The factor of safety for downward loading is calculated by dividing the ultimate load capacity of the pile by the maximum expected load that will be applied on it in the downward direction. This ensures that the pile can safely support the weight of the structure that is resting on it without sinking or settling.
Similarly, the factor of safety for upward loading is calculated by dividing the ultimate load capacity of the pile by the maximum expected load that will be applied on it in the upward direction. This ensures that the pile can safely resist the upward force that may be exerted on it by soil movement or other external factors.
By calculating and maintaining appropriate factors of safety for both upward and downward loading, engineers and builders can ensure the stability and durability of the pile foundation and the entire structure that is built on it.
1. For downward loading
The factor of safety (Fs) should be 2.5 when both end bearing and shaft resistance are taken into consideration. However, if a sufficient number of pile load tests are conducted to ensure that Fs never falls below 2, this value can be reduced to 2. When calculating Fs, the factor of safety for shaft resistance should be 1.5 and for end bearing, it should be 3. It is important that the Fs based on both end bearing and shaft resistance is greater than 2, and more importance should be given to the first approach.
When estimating the allowable load based on the first approach, it is necessary to ensure that it is not lower than the estimation obtained by the second approach. It is crucial to have a higher factor of safety in end bearing than in shaft resistance, and to obtain a factor of safety above the given value when negative stress friction is acting.
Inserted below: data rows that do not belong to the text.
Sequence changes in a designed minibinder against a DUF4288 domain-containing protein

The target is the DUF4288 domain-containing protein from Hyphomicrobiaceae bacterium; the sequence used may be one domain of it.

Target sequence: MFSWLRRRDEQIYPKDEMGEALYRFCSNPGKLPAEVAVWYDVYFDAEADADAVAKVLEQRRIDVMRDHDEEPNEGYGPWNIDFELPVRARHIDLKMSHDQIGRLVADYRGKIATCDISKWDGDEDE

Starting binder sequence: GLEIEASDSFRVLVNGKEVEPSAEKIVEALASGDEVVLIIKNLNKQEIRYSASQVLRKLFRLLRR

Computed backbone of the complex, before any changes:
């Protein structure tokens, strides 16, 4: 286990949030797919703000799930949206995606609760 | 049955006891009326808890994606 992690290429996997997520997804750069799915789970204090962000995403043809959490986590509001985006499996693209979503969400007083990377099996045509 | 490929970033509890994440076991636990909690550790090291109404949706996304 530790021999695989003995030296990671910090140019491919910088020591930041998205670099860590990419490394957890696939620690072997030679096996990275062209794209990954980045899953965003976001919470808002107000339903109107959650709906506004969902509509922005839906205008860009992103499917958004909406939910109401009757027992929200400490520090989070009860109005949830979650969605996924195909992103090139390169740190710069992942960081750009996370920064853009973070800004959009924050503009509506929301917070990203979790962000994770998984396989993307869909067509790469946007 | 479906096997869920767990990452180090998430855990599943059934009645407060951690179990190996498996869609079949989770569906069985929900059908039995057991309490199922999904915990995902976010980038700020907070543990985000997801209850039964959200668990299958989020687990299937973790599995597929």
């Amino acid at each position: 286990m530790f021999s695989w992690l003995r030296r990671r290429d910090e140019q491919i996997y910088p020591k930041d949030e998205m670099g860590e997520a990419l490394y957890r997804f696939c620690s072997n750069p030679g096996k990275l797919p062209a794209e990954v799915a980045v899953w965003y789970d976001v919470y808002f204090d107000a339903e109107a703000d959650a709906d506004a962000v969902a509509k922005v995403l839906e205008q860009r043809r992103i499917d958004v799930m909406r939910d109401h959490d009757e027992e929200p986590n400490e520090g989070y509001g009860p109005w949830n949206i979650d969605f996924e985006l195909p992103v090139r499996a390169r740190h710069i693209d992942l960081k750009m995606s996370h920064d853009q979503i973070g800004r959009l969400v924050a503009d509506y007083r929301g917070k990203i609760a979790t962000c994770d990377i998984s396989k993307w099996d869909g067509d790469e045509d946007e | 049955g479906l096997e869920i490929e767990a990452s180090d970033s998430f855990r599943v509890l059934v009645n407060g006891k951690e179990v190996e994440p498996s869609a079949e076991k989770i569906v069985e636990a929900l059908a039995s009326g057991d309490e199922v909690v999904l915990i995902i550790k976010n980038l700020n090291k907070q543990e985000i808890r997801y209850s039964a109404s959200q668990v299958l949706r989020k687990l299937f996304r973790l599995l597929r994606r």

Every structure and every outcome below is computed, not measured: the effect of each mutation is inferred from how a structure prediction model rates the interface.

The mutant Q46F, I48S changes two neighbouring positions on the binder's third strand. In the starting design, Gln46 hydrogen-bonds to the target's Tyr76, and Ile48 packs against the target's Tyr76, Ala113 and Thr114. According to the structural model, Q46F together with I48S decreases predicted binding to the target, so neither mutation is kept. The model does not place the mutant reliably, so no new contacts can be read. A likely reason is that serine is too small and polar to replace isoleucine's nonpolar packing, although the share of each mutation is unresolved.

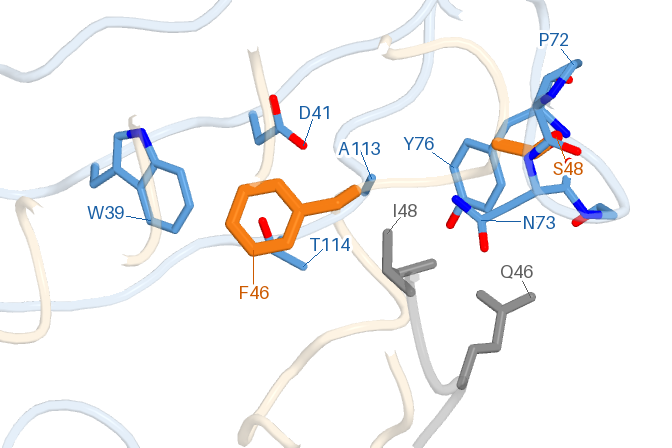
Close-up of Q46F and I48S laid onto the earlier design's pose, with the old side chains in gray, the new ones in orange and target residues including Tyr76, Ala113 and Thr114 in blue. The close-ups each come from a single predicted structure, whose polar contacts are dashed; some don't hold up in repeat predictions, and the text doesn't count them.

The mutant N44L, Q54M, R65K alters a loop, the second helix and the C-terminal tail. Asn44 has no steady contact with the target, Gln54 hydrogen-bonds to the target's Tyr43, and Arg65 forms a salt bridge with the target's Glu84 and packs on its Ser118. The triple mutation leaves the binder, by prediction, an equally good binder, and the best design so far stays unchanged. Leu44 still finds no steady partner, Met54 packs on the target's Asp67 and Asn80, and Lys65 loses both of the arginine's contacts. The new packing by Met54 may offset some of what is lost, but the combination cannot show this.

If negative friction is present, the factor of safety should not be less than 2.
2. For uplift conditions
In the given context, it is mentioned that if the capacity of a pile can be established by conducting a pull-out test, then the factor of safety (Fs) can be reduced from 2.5 to 2. This implies that the pile would be able to sustain a higher load capacity, and therefore, the factor of safety can be decreased.
Furthermore, it is stated that the factor of safety can be reduced to 1.5 if the weight of the pile itself is at least 0.75 times the uplift force. This indicates that the weight of the pile plays a crucial role in ensuring the stability of the structure. If the weight of the pile is not sufficient, then the factor of safety needs to be increased to maintain stability.
Overall, it is essential to establish the capacity of the pile through a pull-out test and ensure that the weight of the pile is adequate to sustain the uplift force. These measures would help in reducing the factor of safety and ensuring the stability of the structure.
Factor of Safety For Embankments & Earth dams
The factor of safety is an important consideration when designing earthwork structures such as earth dams, embankments, and dams. However, these structures typically require a lower factor of safety compared to other types of structures. Providing a very high factor of safety may lead to uneconomical sections of the structure. Therefore, it is satisfactory to provide lower values of safety for these types of structures. Table 2 shows the recommended factor of safety for various earthwork structures.
| Description of earthwork | Safety Factors |
| Embankments, end of construction | 1.0 to 1.2 |
| *cuts, end of construction | 1.2 and over |
| Embankments, long term stability | 1.2 to 1.4 |
| *cuts, long term stability | 1.2 to 1.4 |
| Earthdams | 1.5 and above |
| Earthdams – extreme conditions of loading (i.e. severe flood followed by sudden drawdown) | 1.1 to 1.25 |
Note:
The safety factor for cuts is generally higher at the end of construction compared to some future time.